PARIS - The two-week firestorm of violence by gangs of youths in France subsided yesterday, as arrests, exhaustion and boredom took their toll.
A state of emergency and new measures to help poor suburbs and alienated youth, announced by a panicky Government on Monday, may also have had some effect.
Some police intelligence sources and social workers warned that yesterday's relative calm - "only" 617 cars burned, compared with 933 the night before - might yet prove to be just a lull.
Messages were found on internet sites calling for a concerted attack by suburban gangs on the centre of Paris at the weekend.
The threat to the capital is not yet being taken seriously.
On the whole, the riots seem to be following the pattern of similar, but smaller, outbreaks in poor suburbs over the last 10 years.
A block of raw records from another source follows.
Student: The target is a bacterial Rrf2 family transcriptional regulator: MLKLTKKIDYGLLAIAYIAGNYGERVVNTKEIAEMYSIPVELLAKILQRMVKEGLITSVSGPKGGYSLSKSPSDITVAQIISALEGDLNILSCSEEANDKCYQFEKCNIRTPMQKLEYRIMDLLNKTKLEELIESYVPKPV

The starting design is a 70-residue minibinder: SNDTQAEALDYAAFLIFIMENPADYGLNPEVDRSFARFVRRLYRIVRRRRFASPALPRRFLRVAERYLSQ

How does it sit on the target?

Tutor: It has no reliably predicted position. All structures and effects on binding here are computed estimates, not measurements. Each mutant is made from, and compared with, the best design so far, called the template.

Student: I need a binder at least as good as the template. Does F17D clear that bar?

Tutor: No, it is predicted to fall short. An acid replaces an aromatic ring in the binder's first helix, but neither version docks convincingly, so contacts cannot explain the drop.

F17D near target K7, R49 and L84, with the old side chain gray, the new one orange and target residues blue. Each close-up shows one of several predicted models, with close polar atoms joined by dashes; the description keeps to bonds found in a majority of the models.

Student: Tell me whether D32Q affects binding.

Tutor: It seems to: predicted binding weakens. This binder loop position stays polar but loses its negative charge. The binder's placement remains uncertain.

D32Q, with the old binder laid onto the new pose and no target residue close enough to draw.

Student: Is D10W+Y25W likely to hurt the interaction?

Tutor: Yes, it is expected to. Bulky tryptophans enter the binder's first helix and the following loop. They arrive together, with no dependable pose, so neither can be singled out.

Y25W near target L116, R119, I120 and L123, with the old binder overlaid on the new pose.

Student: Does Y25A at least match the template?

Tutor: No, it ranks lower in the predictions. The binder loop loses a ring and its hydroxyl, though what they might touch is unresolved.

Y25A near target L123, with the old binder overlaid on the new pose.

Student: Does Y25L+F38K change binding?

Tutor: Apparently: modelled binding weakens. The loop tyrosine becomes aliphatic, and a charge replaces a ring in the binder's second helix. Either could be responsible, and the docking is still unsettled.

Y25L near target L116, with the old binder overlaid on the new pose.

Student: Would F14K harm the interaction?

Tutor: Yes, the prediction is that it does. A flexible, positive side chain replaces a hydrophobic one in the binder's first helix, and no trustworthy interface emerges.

The ferocity of the violence began to slow in the Paris area several days ago. Copycat events in provincial towns and cities are now also playing themselves out, leaving a trail of more than 6000 burned cars, and scores of schools and factories ravaged by fire.
The Interior Ministry attributed the falloff to the large number of arrests - more than 1100 - and the exhaustion of the rioters.
French television and radio stations also agreed several days ago to concentrate their coverage on the consequences of the violence, rather than showing endless spectacular footage of burning cars.
Officials believe this has helped to dampen the "spirit of competition" that spread the violence from northeast Paris to poor districts of towns in every corner of France in the last two weeks.
Prime Minister Dominique de Villepin will also claim success for his controversial package of repressive and aid measures.
A state of emergency, using a forgotten 50-year-old law, took effect at midnight on Tuesday. In fact only one town - Amiens in the Somme - has so far taken advantage of the curfew permitted by the law.
The aid package restores cuts in financial support to poor suburbs imposed in recent years and promises a job or apprenticeship to every youngster in France's 750 "sensitive" districts (where youth unemployment can reach 40 per cent).
Most of the rioters are believed to be aged between 15 and 21, with some as young as 10.
Almost all those arrested have criminal records and most are believed to belong to the violent criminal minority of the poor suburbs surrounding French cities.
Many - but not all - come from Arab immigrant families. Others hail from Africa. There is also a sprinkling of East and Southern Europeans.